* Exercise:
In the entries below, find each line with the string "glutamine" and copy it.
--- Record extracts ---
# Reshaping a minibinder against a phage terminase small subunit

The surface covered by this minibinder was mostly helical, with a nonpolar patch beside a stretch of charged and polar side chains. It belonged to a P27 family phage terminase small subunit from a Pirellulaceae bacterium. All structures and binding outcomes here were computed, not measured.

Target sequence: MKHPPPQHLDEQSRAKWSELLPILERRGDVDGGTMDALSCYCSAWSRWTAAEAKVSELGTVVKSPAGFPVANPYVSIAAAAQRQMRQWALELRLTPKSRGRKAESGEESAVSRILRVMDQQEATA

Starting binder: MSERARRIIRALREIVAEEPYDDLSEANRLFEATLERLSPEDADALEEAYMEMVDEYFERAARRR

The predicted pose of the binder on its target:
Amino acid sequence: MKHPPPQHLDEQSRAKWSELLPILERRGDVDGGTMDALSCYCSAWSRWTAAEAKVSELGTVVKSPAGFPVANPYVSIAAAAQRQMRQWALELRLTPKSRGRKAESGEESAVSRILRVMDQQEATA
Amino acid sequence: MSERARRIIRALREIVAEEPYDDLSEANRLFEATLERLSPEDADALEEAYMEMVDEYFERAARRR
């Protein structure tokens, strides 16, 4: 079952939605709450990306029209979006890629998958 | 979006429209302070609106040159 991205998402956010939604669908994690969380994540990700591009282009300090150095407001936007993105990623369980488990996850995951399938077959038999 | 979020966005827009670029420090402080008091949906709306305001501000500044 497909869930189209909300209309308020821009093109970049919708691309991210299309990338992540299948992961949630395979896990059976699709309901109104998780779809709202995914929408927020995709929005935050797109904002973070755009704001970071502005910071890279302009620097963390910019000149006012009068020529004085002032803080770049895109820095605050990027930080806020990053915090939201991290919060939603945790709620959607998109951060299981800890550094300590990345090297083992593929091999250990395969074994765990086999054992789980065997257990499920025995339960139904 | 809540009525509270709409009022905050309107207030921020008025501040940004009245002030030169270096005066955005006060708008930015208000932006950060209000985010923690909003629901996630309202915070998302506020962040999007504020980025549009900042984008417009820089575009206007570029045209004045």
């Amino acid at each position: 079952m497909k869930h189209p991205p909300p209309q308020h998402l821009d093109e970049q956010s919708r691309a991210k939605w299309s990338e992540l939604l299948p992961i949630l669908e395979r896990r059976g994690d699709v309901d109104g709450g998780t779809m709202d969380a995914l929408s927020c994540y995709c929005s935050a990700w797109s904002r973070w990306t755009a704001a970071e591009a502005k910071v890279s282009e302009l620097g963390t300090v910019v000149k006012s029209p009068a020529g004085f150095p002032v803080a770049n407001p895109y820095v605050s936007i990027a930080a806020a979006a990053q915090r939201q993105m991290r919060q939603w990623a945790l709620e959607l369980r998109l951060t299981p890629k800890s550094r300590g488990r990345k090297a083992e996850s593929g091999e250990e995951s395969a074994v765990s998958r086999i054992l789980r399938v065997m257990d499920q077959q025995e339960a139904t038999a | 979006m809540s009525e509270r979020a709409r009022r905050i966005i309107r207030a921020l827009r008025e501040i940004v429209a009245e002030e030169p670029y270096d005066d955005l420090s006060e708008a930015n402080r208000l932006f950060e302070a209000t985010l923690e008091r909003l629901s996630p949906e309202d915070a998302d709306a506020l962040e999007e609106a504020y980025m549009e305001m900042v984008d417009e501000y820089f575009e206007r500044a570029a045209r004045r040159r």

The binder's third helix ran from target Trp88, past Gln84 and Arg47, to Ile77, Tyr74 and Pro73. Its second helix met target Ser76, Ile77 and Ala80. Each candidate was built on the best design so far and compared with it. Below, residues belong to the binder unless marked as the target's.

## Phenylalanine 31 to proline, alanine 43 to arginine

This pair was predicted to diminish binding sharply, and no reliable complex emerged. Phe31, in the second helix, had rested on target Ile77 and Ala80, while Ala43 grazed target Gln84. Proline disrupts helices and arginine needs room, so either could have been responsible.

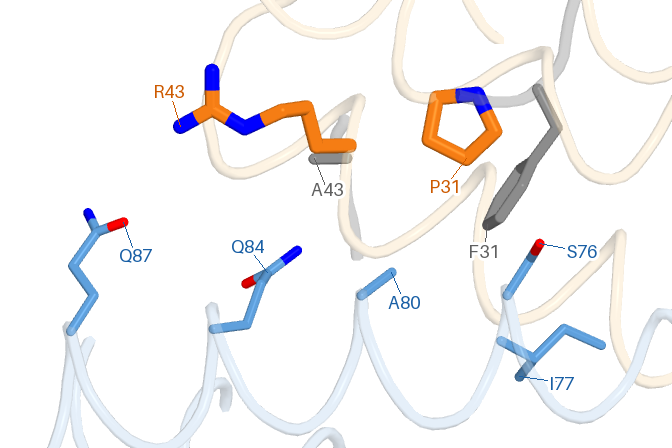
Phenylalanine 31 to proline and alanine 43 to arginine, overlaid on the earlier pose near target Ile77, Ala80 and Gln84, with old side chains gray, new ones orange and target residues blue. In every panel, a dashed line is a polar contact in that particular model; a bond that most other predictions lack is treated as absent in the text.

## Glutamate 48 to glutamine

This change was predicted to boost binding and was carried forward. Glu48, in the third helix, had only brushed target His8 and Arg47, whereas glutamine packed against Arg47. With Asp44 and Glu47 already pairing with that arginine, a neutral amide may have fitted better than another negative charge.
---
* Problem solution:
## Glutamate 48 to glutamine
This change was predicted to boost binding and was carried forward. Glu48, in the third helix, had only brushed target His8 and Arg47, whereas glutamine packed against Arg47. With Asp44 and Glu47 already pairing with that arginine, a neutral amide may have fitted better than another negative charge.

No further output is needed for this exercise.